As discussed in earlier articles, while it is difficult to establish causality in the relationship between social capital and health, researchers have clearly demonstrated an empirical link between increased levels of social capital and improved health outcomes.1,2 Putnam1 has put forward a number of plausible explanations: social networks may provide tangible assistance (e.g., money, convalescent care or transportation), they may reinforce healthy norms and they may help people to mobilize health resources.
Since some community-based health initiatives have already adopted principles and strategies with the potential to influence social capital, measuring this impact over time may strengthen both the evaluation and delivery of these programs. To this end, social capital is an effective conceptual tool that can be incorporated into a program's logic framework, explaining how the key elements of a program will achieve the intended outcomes.
The example of a community-based breastfeeding program helps to illustrate the dynamics involved (see page 30). An overview of a logic framework shows how social capital can be considered both an outcome of program activity and a determinant of longer term behavioural and health outcomes.
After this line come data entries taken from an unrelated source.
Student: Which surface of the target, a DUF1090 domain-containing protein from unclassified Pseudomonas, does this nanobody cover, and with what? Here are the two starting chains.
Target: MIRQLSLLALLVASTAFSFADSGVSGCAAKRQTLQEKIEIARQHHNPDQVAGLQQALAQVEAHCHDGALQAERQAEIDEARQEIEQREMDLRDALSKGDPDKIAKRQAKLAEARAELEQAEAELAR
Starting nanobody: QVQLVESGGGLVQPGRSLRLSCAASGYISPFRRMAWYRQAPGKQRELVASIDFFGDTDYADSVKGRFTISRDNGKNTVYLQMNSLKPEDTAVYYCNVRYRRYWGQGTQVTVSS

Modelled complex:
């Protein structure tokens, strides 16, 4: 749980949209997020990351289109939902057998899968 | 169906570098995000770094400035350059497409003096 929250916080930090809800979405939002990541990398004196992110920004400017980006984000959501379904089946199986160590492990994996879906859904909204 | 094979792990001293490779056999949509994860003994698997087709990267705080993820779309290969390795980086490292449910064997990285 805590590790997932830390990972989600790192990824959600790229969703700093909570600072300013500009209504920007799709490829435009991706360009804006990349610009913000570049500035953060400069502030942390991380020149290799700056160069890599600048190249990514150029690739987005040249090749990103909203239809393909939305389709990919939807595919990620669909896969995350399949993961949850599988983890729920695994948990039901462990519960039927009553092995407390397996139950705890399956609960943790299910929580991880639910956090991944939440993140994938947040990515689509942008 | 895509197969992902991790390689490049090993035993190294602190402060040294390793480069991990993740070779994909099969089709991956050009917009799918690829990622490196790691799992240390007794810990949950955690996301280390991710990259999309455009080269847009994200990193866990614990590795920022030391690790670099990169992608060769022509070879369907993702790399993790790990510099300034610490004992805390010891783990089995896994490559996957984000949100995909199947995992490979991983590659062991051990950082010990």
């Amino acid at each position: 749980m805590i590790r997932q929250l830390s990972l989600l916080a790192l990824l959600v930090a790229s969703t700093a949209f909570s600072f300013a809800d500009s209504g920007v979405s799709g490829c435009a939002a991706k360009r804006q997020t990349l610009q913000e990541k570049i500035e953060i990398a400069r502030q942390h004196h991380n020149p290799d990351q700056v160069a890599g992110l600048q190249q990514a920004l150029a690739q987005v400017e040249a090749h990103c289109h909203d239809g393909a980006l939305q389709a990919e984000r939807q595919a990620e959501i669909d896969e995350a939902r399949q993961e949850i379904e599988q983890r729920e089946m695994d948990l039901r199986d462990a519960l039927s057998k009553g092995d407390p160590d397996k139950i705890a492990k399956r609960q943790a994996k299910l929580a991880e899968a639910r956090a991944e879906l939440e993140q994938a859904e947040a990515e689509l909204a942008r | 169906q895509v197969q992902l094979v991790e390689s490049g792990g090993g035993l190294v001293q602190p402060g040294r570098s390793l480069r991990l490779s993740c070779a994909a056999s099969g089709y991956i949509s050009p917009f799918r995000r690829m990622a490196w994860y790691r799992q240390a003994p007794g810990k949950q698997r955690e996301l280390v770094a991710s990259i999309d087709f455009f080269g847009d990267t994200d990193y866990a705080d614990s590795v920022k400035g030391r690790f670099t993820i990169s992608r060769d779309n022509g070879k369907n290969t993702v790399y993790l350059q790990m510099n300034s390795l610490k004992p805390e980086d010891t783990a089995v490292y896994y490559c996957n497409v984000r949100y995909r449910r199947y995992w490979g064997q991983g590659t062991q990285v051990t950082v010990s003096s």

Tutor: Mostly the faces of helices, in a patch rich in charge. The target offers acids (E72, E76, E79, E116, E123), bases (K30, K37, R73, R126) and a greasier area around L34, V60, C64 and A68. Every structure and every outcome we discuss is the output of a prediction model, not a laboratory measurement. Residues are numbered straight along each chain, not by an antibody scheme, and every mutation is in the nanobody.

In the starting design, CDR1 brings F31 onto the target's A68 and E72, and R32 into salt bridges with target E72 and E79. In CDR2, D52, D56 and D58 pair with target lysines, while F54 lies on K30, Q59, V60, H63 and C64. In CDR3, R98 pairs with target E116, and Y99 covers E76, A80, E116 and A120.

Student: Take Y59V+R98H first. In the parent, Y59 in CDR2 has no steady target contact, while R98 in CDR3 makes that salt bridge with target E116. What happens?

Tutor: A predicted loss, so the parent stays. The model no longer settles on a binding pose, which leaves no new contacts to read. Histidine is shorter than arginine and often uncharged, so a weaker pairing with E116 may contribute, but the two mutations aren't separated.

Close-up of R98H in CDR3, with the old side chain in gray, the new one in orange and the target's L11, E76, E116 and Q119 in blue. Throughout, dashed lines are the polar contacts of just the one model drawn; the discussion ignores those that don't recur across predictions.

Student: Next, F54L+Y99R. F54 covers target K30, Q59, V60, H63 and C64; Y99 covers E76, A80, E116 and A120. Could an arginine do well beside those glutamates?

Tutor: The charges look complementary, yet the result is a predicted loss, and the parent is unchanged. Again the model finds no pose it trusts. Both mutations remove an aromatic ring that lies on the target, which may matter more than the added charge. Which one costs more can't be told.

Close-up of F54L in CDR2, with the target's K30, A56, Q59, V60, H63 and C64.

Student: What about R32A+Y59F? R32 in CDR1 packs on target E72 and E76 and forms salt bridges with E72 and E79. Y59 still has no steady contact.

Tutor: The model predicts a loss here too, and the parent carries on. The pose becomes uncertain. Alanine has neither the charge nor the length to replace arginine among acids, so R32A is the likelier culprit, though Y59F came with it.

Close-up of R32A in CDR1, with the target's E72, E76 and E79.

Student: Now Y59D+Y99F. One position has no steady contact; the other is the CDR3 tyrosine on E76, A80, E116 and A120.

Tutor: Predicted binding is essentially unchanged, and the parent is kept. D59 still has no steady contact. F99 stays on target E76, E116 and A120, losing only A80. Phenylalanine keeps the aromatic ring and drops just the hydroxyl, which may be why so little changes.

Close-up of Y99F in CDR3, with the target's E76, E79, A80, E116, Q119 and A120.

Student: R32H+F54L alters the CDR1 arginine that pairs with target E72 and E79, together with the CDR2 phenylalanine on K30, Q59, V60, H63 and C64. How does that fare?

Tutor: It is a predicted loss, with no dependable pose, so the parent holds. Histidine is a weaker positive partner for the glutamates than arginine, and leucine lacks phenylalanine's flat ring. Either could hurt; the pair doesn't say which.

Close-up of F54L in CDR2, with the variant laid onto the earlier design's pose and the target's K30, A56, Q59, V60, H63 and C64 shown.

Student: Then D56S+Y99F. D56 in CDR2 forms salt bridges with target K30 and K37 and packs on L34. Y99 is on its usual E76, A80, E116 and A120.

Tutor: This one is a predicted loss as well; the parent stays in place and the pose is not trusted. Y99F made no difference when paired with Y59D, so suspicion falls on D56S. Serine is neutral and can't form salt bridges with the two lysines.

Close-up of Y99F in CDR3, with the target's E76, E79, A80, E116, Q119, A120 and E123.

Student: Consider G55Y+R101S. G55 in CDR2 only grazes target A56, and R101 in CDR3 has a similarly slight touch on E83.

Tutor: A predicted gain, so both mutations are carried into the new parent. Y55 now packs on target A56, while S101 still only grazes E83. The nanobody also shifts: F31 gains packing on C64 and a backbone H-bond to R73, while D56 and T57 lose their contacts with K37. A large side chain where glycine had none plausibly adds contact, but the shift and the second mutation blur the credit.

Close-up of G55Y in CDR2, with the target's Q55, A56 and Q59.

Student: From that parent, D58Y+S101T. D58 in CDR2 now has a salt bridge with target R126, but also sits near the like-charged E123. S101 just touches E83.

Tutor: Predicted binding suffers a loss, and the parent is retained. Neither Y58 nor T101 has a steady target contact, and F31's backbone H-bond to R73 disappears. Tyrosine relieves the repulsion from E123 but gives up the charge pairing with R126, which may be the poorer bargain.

The link between exclusive and sustained breastfeeding and positive health outcomes for both mother and baby has been clearly established.5 Promoting breastfeeding, therefore, has become an important component of many community-based prenatal programs. Such programs employ multiple strategies, some of which may have the potential to enhance the social capital stock of program participants (e.g., peer support, access to professional support).
Traditionally, program effectiveness has been assessed by tracking and measuring the breastfeeding practices of participants. However, in light of recent evidence suggesting that the decision to initiate and sustain breastfeeding may be influenced by social capital,6 programs are designing evaluations to also detect changes in social capital--in this case, changes to the level and nature of support for breastfeeding.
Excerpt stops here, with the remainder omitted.